We join the movie as Reverend Kalahan preaches to his congregation, at first glance it seems just like a normal church service, with the preacher speaking to his congregation about becoming shepherds, but as the camera pans across the audience and the surroundings in the church, you notice Swastikas, and Nazi symbols, not to mention some of the congregation could easily be taken for Neo-Nazis. As Kalahan continues to preach, it pans to his wife, who is looking on admirably, as Kalahan speaks; a member of the congregation gets up, as if the words of Kalahan had triggered something in him, we find out later that he went off and killed several immigrants in a bus, in an unprovoked rampage before shooting himself.
We move forward several years, to Ethan who is entertaining his lovely daughter Sarah played by the adorable Emma Kantor; before being whisked away by her mother Kate, played by Nicole Ansari-Cox. Ethan is facing some problems with his landlord who is trying to evict him, so he can build a new lucrative residential property, but Ethan is determined not to move, and he is prepared for any tactic his landlord will try. Soon after the initial confrontation with his landlord he is paid a visit by two men, he assumes they are with his landlord and doesn’t open the door, they come back later and trap Ethan in his flat. They proceed to torture him, while asking him to confess, he desperately tells them he doesn’t know what they are talking about, all the while he assumes that his landlord had sent them to force him to relinquish his flat, but it turns out Kalahan, the preacher at the beginning had been killed, soon after the unprovoked rampage by a member of his flock, and these two men; one Jake played by Matt Dallas (The Indian) and the other Aaron (played brilliantly even down to the Southern accent) by Frank Whaley (Swimming with Sharks); are out for revenge, ordered so by Helen, who joins all of them later on.

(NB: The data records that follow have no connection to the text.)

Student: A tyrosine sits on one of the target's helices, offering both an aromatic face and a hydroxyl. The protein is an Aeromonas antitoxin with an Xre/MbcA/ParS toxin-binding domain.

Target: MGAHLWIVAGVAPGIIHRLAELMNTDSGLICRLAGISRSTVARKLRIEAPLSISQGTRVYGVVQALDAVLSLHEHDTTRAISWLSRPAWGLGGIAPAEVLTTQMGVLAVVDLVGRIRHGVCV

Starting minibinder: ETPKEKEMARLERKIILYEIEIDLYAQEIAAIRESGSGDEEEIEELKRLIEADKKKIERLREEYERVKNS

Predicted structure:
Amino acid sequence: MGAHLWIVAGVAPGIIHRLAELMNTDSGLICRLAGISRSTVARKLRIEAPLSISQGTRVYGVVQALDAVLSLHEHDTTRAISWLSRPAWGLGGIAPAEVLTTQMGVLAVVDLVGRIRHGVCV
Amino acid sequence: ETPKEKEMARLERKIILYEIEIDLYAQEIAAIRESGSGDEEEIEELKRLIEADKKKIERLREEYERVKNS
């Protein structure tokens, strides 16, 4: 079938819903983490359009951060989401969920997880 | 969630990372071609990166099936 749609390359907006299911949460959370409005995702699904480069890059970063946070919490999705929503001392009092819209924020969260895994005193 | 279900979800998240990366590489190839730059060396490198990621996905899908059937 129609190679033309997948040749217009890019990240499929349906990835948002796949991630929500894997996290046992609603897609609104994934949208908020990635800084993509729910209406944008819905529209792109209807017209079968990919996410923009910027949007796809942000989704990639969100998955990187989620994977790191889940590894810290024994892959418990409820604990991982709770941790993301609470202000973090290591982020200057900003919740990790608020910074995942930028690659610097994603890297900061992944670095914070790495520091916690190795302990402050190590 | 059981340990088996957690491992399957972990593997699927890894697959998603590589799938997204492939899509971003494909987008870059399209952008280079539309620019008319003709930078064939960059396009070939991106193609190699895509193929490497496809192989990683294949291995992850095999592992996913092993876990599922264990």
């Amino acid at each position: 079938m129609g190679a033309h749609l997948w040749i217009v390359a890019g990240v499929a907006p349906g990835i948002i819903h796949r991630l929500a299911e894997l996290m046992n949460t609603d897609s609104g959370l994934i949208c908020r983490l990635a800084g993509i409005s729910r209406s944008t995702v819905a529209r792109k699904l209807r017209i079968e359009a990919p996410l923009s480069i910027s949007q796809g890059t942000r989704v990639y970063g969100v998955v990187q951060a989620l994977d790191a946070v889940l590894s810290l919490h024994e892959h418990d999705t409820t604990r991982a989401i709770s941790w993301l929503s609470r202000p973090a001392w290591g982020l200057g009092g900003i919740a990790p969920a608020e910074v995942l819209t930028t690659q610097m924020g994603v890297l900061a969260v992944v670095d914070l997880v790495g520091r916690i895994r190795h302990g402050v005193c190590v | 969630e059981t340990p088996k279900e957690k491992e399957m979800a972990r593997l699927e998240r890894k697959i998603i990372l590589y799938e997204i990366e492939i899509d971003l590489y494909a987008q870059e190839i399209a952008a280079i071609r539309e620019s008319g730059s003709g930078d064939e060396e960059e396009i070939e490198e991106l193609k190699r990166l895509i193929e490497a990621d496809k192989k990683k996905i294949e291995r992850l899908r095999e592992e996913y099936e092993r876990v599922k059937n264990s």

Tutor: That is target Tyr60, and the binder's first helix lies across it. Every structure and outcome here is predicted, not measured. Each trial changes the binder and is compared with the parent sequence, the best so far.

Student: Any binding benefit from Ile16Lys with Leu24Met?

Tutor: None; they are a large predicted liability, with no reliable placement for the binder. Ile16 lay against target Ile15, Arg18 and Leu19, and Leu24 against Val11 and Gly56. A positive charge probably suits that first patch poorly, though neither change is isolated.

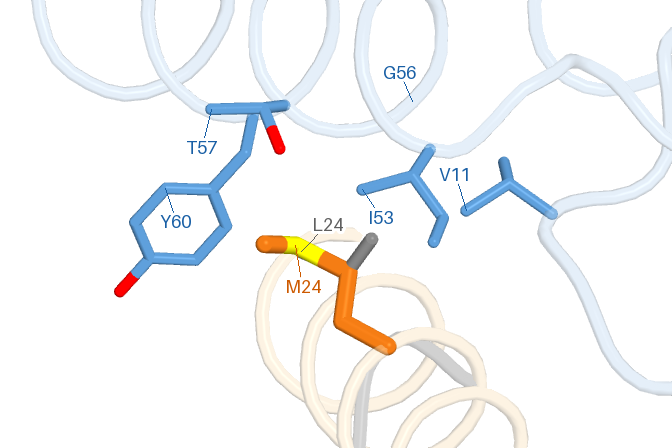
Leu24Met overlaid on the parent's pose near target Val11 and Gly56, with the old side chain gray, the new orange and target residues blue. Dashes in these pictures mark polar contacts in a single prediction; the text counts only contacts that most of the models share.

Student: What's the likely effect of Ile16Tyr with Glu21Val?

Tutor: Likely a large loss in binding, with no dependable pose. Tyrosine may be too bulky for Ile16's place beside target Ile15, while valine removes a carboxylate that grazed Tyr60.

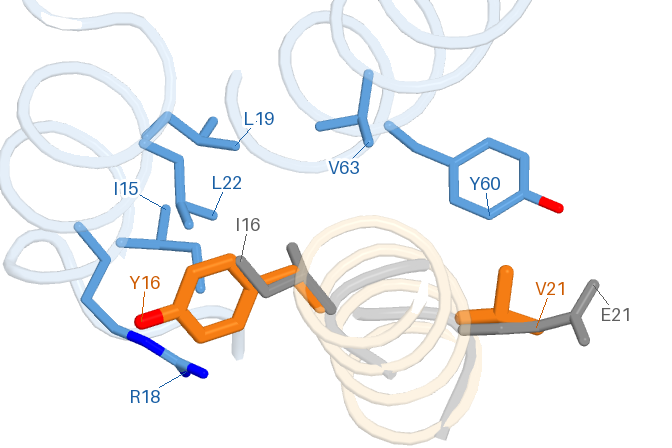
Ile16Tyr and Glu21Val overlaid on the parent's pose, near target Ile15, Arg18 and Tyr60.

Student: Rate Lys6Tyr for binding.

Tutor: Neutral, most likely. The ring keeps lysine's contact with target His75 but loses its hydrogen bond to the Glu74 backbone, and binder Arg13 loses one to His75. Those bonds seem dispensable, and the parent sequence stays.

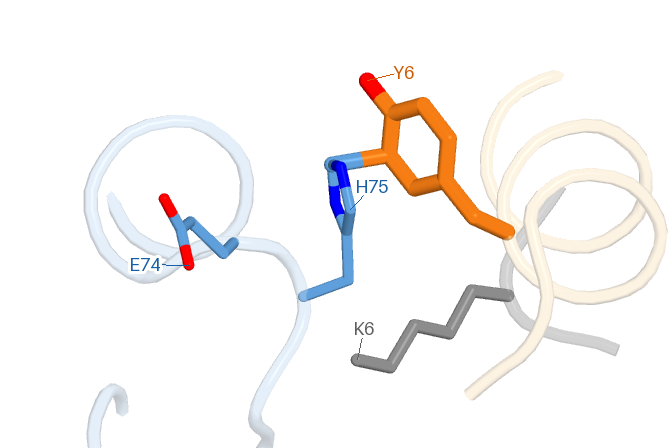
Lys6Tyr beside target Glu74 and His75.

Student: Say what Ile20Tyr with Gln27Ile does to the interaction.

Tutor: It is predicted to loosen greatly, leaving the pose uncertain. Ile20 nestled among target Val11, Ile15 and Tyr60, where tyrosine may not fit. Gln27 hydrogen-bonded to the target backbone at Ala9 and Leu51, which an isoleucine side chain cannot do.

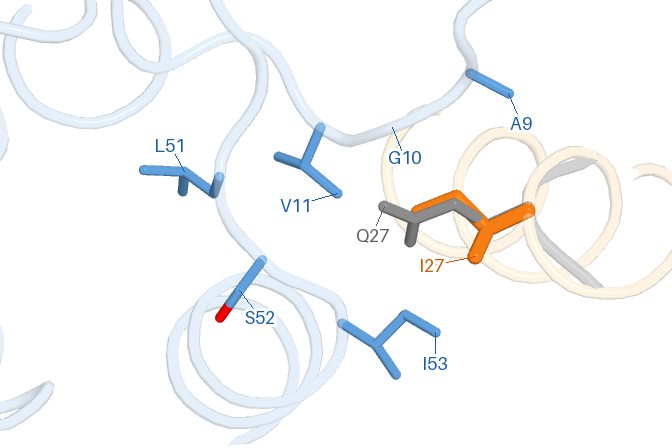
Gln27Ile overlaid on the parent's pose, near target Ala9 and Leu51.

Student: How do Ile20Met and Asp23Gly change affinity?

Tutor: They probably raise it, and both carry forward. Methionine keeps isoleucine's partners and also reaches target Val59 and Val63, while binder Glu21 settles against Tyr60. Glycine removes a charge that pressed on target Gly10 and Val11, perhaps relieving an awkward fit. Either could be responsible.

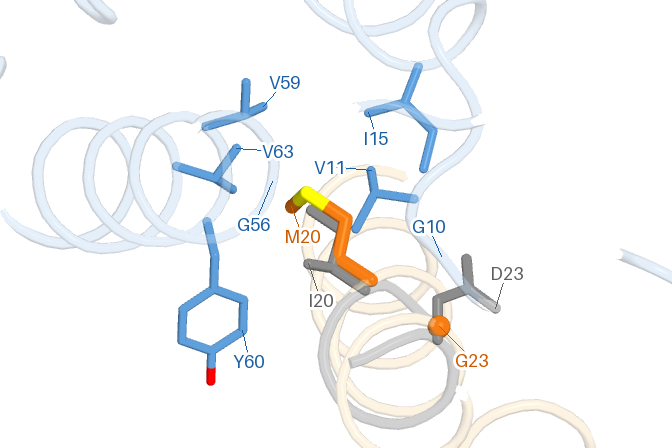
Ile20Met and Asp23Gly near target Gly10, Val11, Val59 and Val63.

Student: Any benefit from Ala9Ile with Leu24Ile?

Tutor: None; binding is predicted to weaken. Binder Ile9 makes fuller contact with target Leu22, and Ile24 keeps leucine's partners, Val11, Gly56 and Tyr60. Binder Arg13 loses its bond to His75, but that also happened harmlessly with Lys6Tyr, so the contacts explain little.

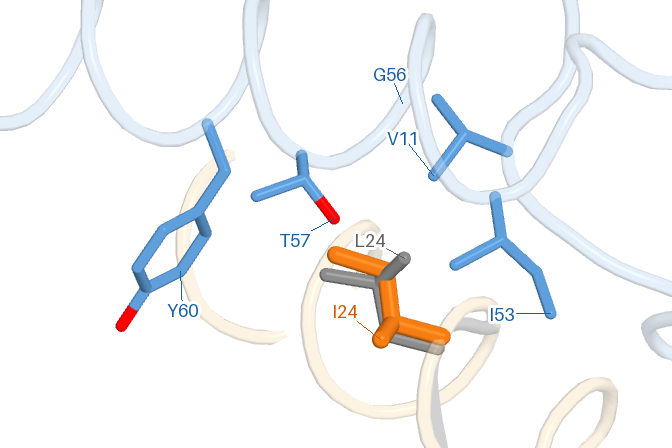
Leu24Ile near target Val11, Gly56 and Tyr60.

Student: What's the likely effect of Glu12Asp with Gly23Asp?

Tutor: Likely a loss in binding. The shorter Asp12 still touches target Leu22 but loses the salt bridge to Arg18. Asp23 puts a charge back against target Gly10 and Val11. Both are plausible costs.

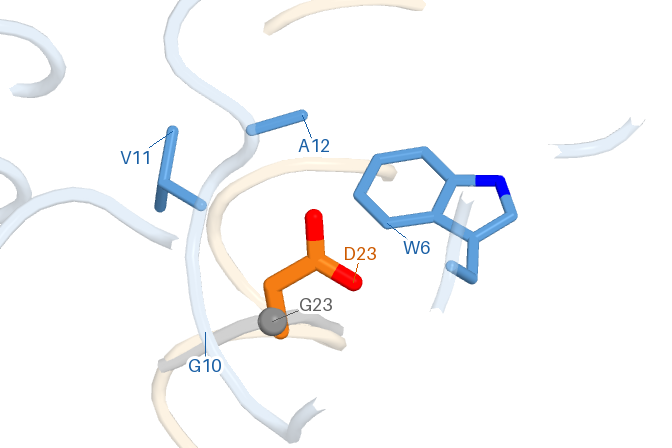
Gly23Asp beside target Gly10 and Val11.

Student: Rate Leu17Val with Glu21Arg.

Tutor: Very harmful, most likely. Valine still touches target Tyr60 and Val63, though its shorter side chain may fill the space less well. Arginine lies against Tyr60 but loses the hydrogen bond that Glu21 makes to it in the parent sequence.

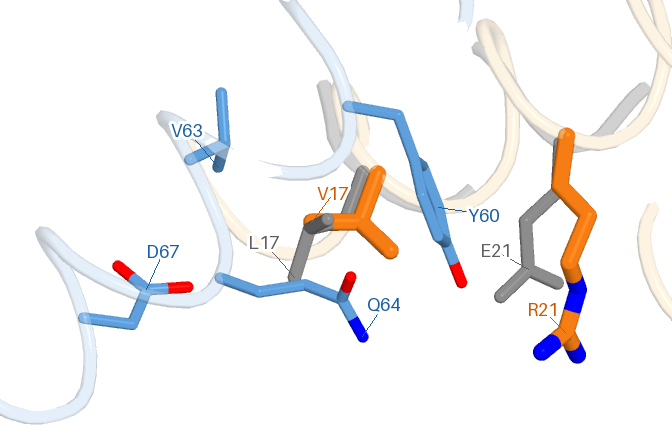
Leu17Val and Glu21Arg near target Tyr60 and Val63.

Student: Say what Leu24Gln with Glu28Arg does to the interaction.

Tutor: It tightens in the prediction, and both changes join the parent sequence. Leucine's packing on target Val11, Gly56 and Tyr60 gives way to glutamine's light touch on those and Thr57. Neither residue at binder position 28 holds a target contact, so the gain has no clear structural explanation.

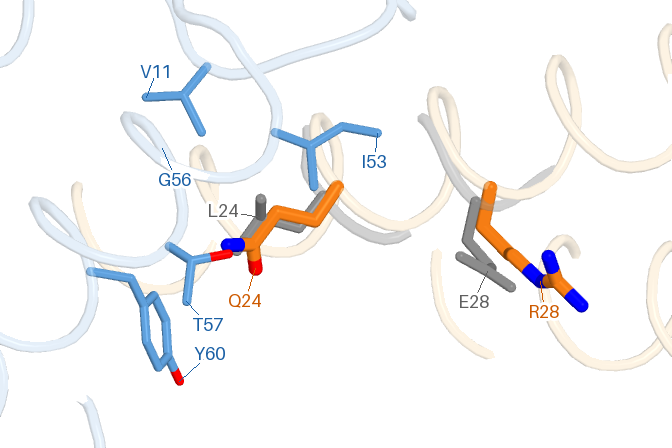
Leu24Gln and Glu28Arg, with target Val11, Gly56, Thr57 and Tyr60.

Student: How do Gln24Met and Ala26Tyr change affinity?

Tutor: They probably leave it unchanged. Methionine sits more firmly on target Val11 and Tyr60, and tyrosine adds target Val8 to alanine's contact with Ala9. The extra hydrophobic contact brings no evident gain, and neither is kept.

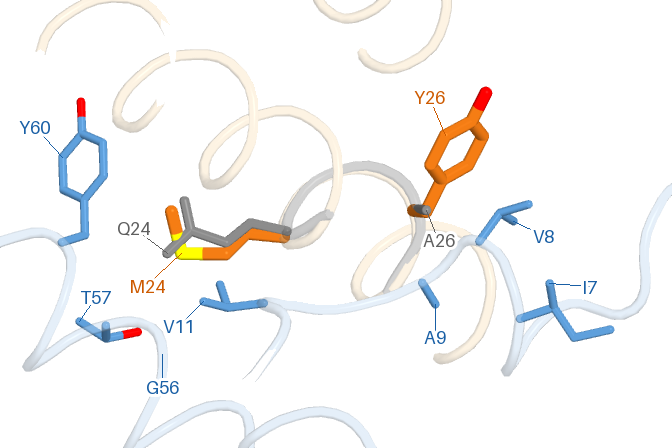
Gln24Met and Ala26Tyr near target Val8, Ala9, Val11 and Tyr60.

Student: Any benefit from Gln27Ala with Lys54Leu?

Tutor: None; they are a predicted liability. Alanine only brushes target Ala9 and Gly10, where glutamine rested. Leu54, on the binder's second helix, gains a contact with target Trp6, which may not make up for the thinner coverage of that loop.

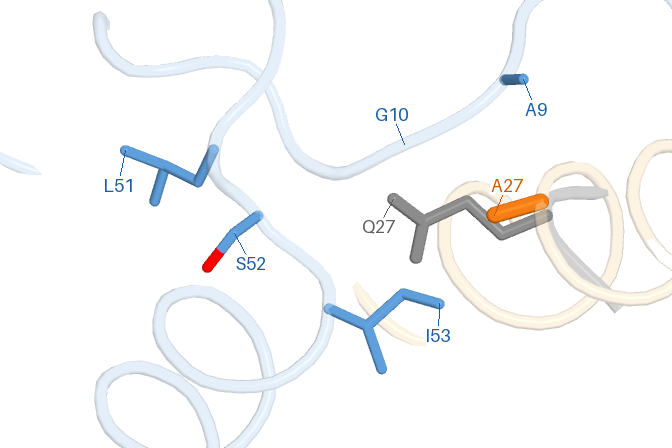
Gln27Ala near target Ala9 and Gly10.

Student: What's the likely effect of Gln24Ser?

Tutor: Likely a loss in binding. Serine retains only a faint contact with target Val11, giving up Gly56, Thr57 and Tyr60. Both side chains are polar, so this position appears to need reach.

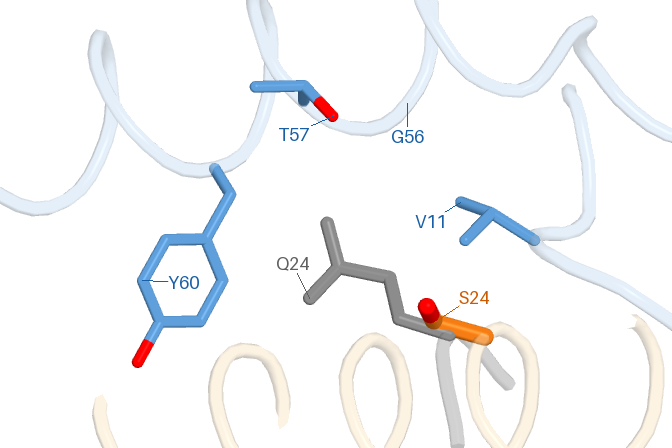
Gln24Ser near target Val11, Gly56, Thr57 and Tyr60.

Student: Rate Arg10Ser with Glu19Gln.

Ethan is adamant he doesn’t know what they are talking about and despite their torture he doesn’t deviate from his story, the audience will no doubt feel this is a case of mistaken identity that is about to go horribly wrong, especially when Ethan’s lovely next door neighbour Amy played by Jess Weixler is equally bundled in to the shenanigans, and is used as a guinea pig to get Ethan to confess to all that his torturers would like him to confess to, while frighteningly for Ethan his wife and daughter are wondering why he hasn’t showed up and may just come to his flat to investigate.
As Good As Dead is a very dark movie, and many will be impressed by the acting abilities of all involved.